━━━ RECORDS TO USE

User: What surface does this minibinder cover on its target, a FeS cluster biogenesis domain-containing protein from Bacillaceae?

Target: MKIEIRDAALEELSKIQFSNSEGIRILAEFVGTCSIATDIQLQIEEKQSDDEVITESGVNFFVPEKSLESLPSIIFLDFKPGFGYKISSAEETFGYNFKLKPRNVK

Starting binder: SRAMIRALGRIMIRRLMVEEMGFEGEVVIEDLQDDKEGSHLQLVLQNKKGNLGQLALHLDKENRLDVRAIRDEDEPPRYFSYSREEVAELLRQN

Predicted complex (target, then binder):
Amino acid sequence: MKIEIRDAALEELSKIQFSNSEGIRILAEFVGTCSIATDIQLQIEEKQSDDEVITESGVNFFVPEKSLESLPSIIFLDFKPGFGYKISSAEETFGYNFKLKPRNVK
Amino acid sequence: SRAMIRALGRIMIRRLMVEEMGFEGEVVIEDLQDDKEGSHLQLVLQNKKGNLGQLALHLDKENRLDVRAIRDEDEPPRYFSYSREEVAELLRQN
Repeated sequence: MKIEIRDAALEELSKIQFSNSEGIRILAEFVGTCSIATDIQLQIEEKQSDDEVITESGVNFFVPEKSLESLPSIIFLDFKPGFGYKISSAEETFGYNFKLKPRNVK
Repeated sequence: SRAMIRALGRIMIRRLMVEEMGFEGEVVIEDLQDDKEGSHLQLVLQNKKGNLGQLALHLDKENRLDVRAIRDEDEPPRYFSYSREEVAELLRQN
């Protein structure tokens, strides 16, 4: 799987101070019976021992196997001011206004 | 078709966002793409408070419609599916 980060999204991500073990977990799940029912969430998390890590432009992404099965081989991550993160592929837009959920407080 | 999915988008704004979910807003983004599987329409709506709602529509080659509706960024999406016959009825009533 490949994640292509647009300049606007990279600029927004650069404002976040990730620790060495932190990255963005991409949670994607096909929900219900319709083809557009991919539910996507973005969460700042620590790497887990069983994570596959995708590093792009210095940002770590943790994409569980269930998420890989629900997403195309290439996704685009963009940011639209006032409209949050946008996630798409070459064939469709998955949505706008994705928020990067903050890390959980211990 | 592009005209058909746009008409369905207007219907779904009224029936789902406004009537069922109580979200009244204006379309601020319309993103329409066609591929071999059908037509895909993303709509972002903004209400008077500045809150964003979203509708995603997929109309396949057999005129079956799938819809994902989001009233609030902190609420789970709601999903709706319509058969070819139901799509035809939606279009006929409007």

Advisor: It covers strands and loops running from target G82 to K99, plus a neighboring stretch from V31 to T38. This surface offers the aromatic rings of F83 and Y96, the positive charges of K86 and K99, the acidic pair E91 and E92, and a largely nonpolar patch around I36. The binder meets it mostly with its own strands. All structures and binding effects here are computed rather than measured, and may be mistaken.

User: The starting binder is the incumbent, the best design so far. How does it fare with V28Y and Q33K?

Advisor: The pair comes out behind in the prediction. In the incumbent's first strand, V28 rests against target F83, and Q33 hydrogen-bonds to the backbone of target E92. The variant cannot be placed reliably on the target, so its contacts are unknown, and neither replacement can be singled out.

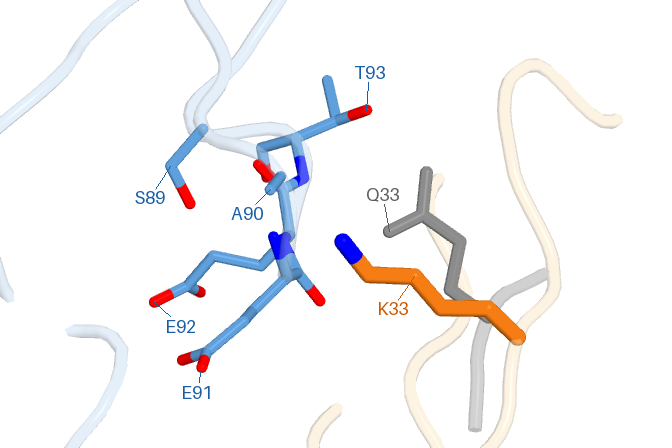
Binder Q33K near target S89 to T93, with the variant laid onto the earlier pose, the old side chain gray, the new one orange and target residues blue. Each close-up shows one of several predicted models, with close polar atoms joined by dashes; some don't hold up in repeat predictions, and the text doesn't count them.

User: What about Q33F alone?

━━━━━━

**WHAT IS NEEDED**. Look through the entries above. Extract each line with the word "User".

**RESPONSE BOX**.
User: What surface does this minibinder cover on its target, a FeS cluster biogenesis domain-containing protein from Bacillaceae?
User: The starting binder is the incumbent, the best design so far. How does it fare with V28Y and Q33K?
User: What about Q33F alone?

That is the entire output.